Beyond Smoking, Lung Cancer Drivers Include Pollution and Genetics
Amid growing recognition of factors that contribute to lung cancer risk, it’s time to think beyond smoking, according to speakers at a session of the 2024 World Conference on Lung Cancer. These factors range from the air in our homes to the makeup of our DNA, and smart policy solutions and mitigation strategies are critical.
First, Joan Schiller, MD, of the Lung Cancer Research Foundation in Virginia, discussed the role of outdoor air pollution in lung cancer. Air pollution from burning fossil fuels is largely discussed in terms of its respiratory and cardiac effects, but it’s also a significant cause of lung cancer and accounts for an estimated 14% of lung cancer–related deaths, Schiller said. The fine particulate matter known as PM2.5 is especially insidious, as it infiltrates the bronchioles and alveolar cells and causes systemic effects. A 10 mcg/m3 increase in PM2.5 is associated with an HR for lung cancer of 1.13, and for never-smokers the HR rises to 1.73.1 Another lung cancer risk factor in the air around us is pollution from wildfires, which are becoming more frequent, more intense, and longer lasting, and their PM2.5 carries more carbon and thus greater oxidative potential.
What can individuals do to combat the effects of outdoor air pollution? Personal actions like reducing use of gas-powered vehicles are great, but those in the room also need to make their voices heard to enact change.
“As health care representatives, we are powerful messengers, and as cancer care professionals, we are very powerful messengers,” Schiller said.
Although genetics are impossible to change, there’s still an advocacy role to be played by the lung cancer community in expanding access to genomic testing, according Andres Cardona, PhD, of Luis Carlos Sarmiento Angulo Cancer Treatment and Research Center in Colombia. Mutation frequency differs across ancestry, and pathogenic germline variants are thought to increase lung cancer risk.
Recent research has shown the prevalence of these variants in cohorts such as Hispanic patients with lung adenocarcinoma, especially male and younger patients,2 as well as evidence that carriers of a germline EGFR mutation had longer duration of therapy on osimertinib.3
Ancestry affects not only the molecular epidemiology of the disease, it could also influence pharmacogenomics in patients with oncogenic drivers, and more research is needed. “Although we are all human, we and our diseases are completely different,” he concluded.
Next, Laura Mezquita, MD, PhD, of the Hospital Clinic in Barcelona, Spain, discussed the role of indoor pollutants like radon, a radioactive gas that comes from soil and is associated with 3% to 14% of lung cancer cases. A radon level of 300 Bq/m3, which is the European Union’s reference level, carries the radiation dose equivalent of 274 chest x-rays per year. The specific mechanisms by which it contributes to lung cancer are not fully understood, but given its known DNA-damaging effects, health agencies are striving to spread awareness of the need to measure and mitigate radon in the home.
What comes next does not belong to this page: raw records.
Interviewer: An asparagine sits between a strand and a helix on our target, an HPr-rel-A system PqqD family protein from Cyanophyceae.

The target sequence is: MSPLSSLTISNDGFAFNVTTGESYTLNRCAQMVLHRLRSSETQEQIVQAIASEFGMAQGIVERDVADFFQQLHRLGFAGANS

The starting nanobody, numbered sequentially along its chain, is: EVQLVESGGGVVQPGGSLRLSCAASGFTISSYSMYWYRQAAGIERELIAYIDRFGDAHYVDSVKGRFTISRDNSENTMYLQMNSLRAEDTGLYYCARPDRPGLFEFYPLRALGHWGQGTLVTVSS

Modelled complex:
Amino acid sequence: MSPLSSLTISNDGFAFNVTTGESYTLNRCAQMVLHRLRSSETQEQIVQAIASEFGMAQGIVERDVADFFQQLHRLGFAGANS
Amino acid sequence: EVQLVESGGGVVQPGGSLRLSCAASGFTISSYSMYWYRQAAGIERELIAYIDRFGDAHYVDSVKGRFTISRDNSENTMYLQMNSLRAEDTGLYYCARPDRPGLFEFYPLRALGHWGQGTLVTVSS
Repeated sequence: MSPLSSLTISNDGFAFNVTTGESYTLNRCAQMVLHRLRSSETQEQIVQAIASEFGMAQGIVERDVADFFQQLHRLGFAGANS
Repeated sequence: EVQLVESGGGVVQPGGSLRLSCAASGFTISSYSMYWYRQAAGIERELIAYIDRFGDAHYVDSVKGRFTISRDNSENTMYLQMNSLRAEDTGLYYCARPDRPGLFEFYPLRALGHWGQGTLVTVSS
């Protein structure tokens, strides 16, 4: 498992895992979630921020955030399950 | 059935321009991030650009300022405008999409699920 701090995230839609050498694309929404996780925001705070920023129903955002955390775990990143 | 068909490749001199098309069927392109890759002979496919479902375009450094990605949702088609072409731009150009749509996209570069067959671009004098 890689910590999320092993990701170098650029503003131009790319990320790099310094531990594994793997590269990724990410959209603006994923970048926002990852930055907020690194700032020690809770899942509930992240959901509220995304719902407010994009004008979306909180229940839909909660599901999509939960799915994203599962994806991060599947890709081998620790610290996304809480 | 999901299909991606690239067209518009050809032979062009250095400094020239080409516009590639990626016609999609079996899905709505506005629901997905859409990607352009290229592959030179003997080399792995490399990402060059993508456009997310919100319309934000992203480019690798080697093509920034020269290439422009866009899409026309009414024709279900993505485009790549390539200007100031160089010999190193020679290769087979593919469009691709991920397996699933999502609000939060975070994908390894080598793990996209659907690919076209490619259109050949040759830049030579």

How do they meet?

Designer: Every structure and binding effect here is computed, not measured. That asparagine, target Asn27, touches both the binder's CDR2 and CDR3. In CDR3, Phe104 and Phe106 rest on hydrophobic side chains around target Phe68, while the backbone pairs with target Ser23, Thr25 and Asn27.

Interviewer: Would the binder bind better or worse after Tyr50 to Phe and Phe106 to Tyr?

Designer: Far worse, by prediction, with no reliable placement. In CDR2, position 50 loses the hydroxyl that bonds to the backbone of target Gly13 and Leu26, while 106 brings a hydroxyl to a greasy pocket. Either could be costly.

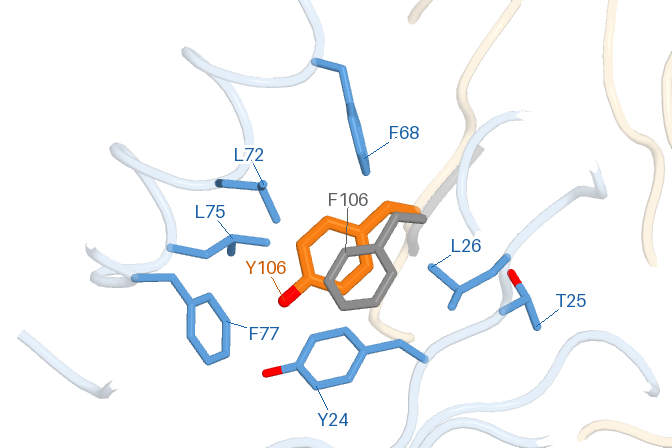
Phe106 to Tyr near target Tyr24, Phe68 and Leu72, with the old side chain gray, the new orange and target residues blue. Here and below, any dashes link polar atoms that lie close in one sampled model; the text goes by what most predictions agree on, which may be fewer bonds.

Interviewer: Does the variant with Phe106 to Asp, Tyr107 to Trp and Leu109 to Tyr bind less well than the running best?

Other indoor pollutants include secondhand tobacco smoke and vapor, marijuana smoking, and cooking fumes or oil. But Mezquita emphasized that most patients are exposed to not just a single risk factor but several, and we need more research on the shared mechanisms among carcinogens. She and colleagues are now conducting a prospective study on the lung cancer exposome and how the combination of carcinogens and endogenous factors impact quality of life, response to treatment, and survival, in hopes that “with these kinds of multidisciplinary collaborations, we can provide more detailed information and better understanding about the role of these risk factors in lung cancer and to identify the specific groups at risk.”
Finally, Isabelle Soerjomataram, MD, PhD, of the International Agency for Research on Cancer in France, discussed the role of policies to prevent lung cancer by addressing factors other than smoking and how they must be tailored to the prevalent pollution sources and cultural context of each country.
Successful strategies include London’s congestion charge, which saw air pollution decrease after charging a £15 fee to drive in a congested region of the city. The policy was initiated more as a traffic control measure than a health intervention, but Soerjomataram anticipates positive impacts on health and well-being, along with increased revenue for the city that can be reinvested into public transit.
There are many instruments available that policy makers can leverage to reduce air pollution—not just financial as in London’s case but also including regulation, infrastructure, technology, and the built environment. But they must keep a careful eye on any unintended consequences, such as when a law in Indonesia requiring cars to have at least 3 passengers led to drivers hiring children just to sit in a car.